---------- Data to process
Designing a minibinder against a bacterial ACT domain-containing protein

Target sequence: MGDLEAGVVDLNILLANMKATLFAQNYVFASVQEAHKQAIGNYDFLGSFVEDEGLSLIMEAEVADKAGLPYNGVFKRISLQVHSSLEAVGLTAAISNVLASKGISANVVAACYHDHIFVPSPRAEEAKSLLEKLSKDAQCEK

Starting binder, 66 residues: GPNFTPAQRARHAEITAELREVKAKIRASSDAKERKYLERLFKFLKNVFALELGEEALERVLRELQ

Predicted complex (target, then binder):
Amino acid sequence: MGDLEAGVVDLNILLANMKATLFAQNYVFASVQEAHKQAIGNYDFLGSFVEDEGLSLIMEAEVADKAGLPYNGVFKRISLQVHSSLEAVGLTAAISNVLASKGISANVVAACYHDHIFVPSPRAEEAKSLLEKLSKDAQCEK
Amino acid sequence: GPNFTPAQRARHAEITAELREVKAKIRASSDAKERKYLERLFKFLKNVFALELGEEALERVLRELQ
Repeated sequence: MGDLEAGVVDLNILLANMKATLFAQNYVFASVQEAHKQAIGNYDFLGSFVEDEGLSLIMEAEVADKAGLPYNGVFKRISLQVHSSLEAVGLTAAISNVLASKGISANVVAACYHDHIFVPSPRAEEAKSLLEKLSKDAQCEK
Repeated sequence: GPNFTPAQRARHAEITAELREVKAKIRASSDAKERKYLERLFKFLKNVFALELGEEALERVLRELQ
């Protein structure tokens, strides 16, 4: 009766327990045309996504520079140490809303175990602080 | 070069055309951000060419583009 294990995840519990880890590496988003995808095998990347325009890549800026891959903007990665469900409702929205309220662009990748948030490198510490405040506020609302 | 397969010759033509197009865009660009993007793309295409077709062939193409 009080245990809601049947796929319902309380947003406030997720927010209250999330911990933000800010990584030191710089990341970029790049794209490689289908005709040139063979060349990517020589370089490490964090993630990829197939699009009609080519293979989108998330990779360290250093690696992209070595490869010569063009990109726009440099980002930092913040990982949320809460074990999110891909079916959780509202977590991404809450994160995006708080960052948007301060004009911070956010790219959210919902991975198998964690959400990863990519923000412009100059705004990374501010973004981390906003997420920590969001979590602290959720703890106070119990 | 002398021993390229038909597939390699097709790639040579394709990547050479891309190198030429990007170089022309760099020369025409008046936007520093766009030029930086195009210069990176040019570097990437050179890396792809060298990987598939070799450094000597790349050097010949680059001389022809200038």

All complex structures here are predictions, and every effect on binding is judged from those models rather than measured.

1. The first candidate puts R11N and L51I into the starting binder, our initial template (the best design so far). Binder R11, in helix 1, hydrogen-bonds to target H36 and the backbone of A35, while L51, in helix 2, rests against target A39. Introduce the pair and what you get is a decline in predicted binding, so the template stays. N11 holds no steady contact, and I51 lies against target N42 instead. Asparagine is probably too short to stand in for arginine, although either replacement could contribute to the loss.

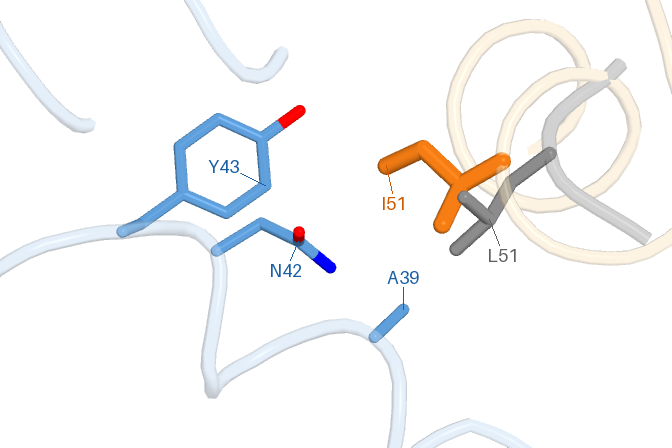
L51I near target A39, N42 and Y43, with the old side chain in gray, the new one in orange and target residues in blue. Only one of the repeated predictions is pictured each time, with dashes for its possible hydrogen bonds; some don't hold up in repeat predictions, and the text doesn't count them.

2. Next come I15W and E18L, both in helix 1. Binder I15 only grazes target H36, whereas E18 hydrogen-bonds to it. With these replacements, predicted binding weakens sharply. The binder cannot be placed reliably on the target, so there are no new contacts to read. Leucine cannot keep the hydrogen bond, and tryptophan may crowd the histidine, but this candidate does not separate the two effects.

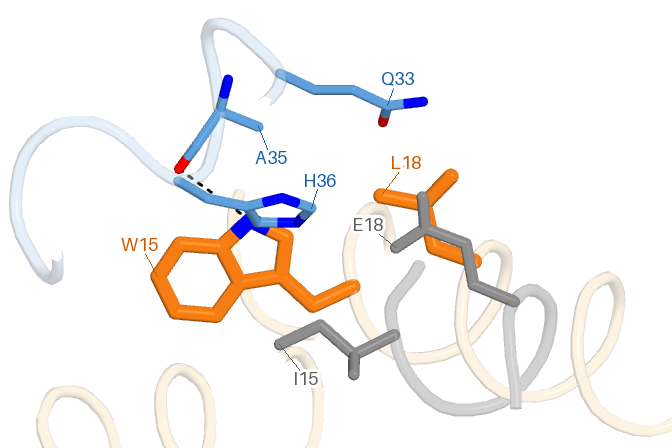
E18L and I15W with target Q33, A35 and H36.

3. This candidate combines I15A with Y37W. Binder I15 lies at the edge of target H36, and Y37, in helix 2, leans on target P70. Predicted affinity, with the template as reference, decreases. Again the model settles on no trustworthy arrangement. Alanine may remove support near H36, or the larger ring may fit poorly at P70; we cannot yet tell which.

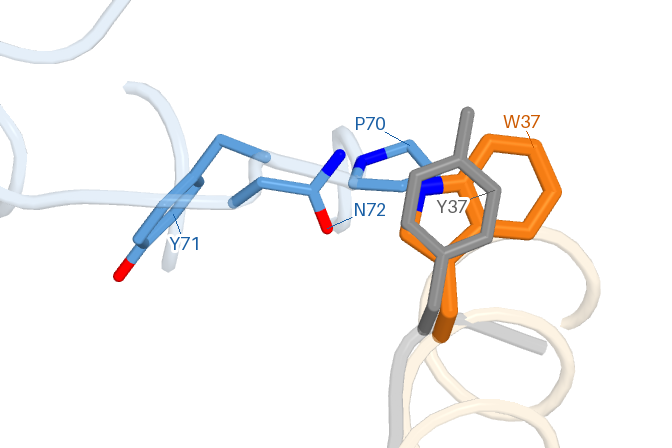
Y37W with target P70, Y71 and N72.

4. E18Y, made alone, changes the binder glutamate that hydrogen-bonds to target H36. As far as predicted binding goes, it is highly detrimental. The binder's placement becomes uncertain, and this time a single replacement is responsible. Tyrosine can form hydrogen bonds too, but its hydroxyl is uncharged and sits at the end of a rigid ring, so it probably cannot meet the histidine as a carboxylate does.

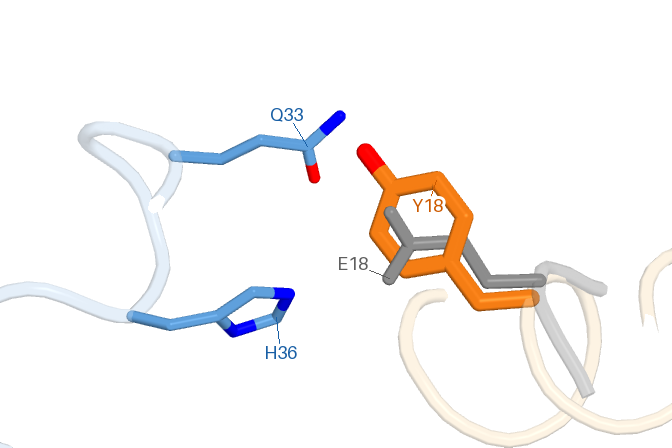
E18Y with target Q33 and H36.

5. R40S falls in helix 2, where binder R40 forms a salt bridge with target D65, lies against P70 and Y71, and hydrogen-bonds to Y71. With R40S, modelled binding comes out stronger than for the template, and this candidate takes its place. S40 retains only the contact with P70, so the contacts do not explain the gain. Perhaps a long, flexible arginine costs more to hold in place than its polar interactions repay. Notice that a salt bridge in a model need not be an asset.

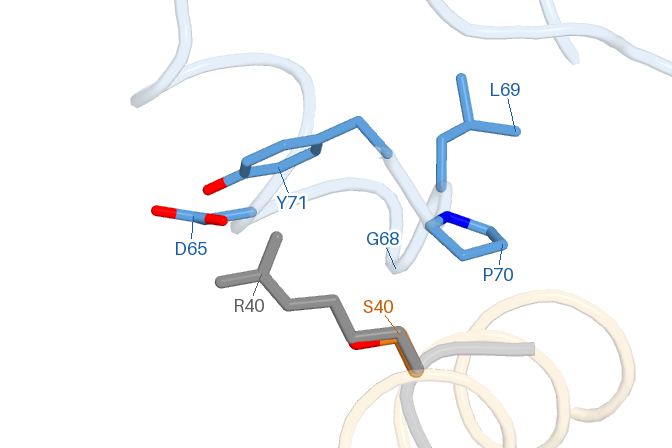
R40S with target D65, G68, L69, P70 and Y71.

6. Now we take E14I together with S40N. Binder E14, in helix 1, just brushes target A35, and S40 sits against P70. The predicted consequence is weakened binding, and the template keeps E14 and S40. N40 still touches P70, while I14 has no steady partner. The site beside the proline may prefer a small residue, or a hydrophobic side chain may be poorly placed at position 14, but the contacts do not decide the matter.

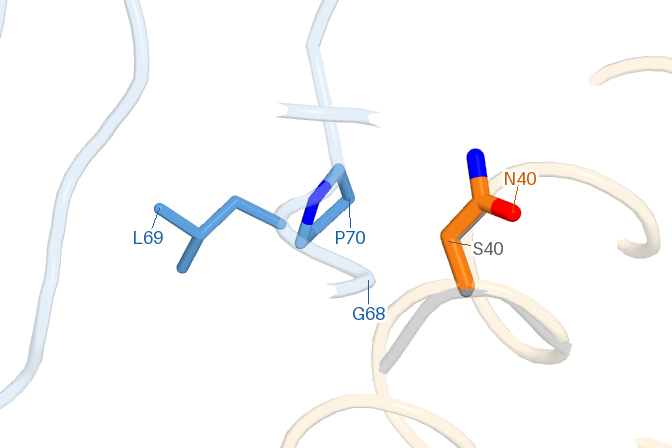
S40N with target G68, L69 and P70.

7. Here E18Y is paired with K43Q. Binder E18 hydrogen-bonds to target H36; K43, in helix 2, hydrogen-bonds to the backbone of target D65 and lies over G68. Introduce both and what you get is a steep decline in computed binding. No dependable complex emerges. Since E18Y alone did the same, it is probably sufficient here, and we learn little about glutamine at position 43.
--------------------
> _What is required_: Give the listing again word for word, but drop every picture.

> _Reply to the exercise_:
Designing a minibinder against a bacterial ACT domain-containing protein

Target sequence: MGDLEAGVVDLNILLANMKATLFAQNYVFASVQEAHKQAIGNYDFLGSFVEDEGLSLIMEAEVADKAGLPYNGVFKRISLQVHSSLEAVGLTAAISNVLASKGISANVVAACYHDHIFVPSPRAEEAKSLLEKLSKDAQCEK

Starting binder, 66 residues: GPNFTPAQRARHAEITAELREVKAKIRASSDAKERKYLERLFKFLKNVFALELGEEALERVLRELQ

Predicted complex (target, then binder):
Amino acid sequence: MGDLEAGVVDLNILLANMKATLFAQNYVFASVQEAHKQAIGNYDFLGSFVEDEGLSLIMEAEVADKAGLPYNGVFKRISLQVHSSLEAVGLTAAISNVLASKGISANVVAACYHDHIFVPSPRAEEAKSLLEKLSKDAQCEK
Amino acid sequence: GPNFTPAQRARHAEITAELREVKAKIRASSDAKERKYLERLFKFLKNVFALELGEEALERVLRELQ
Repeated sequence: MGDLEAGVVDLNILLANMKATLFAQNYVFASVQEAHKQAIGNYDFLGSFVEDEGLSLIMEAEVADKAGLPYNGVFKRISLQVHSSLEAVGLTAAISNVLASKGISANVVAACYHDHIFVPSPRAEEAKSLLEKLSKDAQCEK
Repeated sequence: GPNFTPAQRARHAEITAELREVKAKIRASSDAKERKYLERLFKFLKNVFALELGEEALERVLRELQ
């Protein structure tokens, strides 16, 4: 009766327990045309996504520079140490809303175990602080 | 070069055309951000060419583009 294990995840519990880890590496988003995808095998990347325009890549800026891959903007990665469900409702929205309220662009990748948030490198510490405040506020609302 | 397969010759033509197009865009660009993007793309295409077709062939193409 009080245990809601049947796929319902309380947003406030997720927010209250999330911990933000800010990584030191710089990341970029790049794209490689289908005709040139063979060349990517020589370089490490964090993630990829197939699009009609080519293979989108998330990779360290250093690696992209070595490869010569063009990109726009440099980002930092913040990982949320809460074990999110891909079916959780509202977590991404809450994160995006708080960052948007301060004009911070956010790219959210919902991975198998964690959400990863990519923000412009100059705004990374501010973004981390906003997420920590969001979590602290959720703890106070119990 | 002398021993390229038909597939390699097709790639040579394709990547050479891309190198030429990007170089022309760099020369025409008046936007520093766009030029930086195009210069990176040019570097990437050179890396792809060298990987598939070799450094000597790349050097010949680059001389022809200038």

All complex structures here are predictions, and every effect on binding is judged from those models rather than measured.

1. The first candidate puts R11N and L51I into the starting binder, our initial template (the best design so far). Binder R11, in helix 1, hydrogen-bonds to target H36 and the backbone of A35, while L51, in helix 2, rests against target A39. Introduce the pair and what you get is a decline in predicted binding, so the template stays. N11 holds no steady contact, and I51 lies against target N42 instead. Asparagine is probably too short to stand in for arginine, although either replacement could contribute to the loss.

L51I near target A39, N42 and Y43, with the old side chain in gray, the new one in orange and target residues in blue. Only one of the repeated predictions is pictured each time, with dashes for its possible hydrogen bonds; some don't hold up in repeat predictions, and the text doesn't count them.

2. Next come I15W and E18L, both in helix 1. Binder I15 only grazes target H36, whereas E18 hydrogen-bonds to it. With these replacements, predicted binding weakens sharply. The binder cannot be placed reliably on the target, so there are no new contacts to read. Leucine cannot keep the hydrogen bond, and tryptophan may crowd the histidine, but this candidate does not separate the two effects.

E18L and I15W with target Q33, A35 and H36.

3. This candidate combines I15A with Y37W. Binder I15 lies at the edge of target H36, and Y37, in helix 2, leans on target P70. Predicted affinity, with the template as reference, decreases. Again the model settles on no trustworthy arrangement. Alanine may remove support near H36, or the larger ring may fit poorly at P70; we cannot yet tell which.

Y37W with target P70, Y71 and N72.

4. E18Y, made alone, changes the binder glutamate that hydrogen-bonds to target H36. As far as predicted binding goes, it is highly detrimental. The binder's placement becomes uncertain, and this time a single replacement is responsible. Tyrosine can form hydrogen bonds too, but its hydroxyl is uncharged and sits at the end of a rigid ring, so it probably cannot meet the histidine as a carboxylate does.

E18Y with target Q33 and H36.

5. R40S falls in helix 2, where binder R40 forms a salt bridge with target D65, lies against P70 and Y71, and hydrogen-bonds to Y71. With R40S, modelled binding comes out stronger than for the template, and this candidate takes its place. S40 retains only the contact with P70, so the contacts do not explain the gain. Perhaps a long, flexible arginine costs more to hold in place than its polar interactions repay. Notice that a salt bridge in a model need not be an asset.

R40S with target D65, G68, L69, P70 and Y71.

6. Now we take E14I together with S40N. Binder E14, in helix 1, just brushes target A35, and S40 sits against P70. The predicted consequence is weakened binding, and the template keeps E14 and S40. N40 still touches P70, while I14 has no steady partner. The site beside the proline may prefer a small residue, or a hydrophobic side chain may be poorly placed at position 14, but the contacts do not decide the matter.

S40N with target G68, L69 and P70.

7. Here E18Y is paired with K43Q. Binder E18 hydrogen-bonds to target H36; K43, in helix 2, hydrogen-bonds to the backbone of target D65 and lies over G68. Introduce both and what you get is a steep decline in computed binding. No dependable complex emerges. Since E18Y alone did the same, it is probably sufficient here, and we learn little about glutamine at position 43.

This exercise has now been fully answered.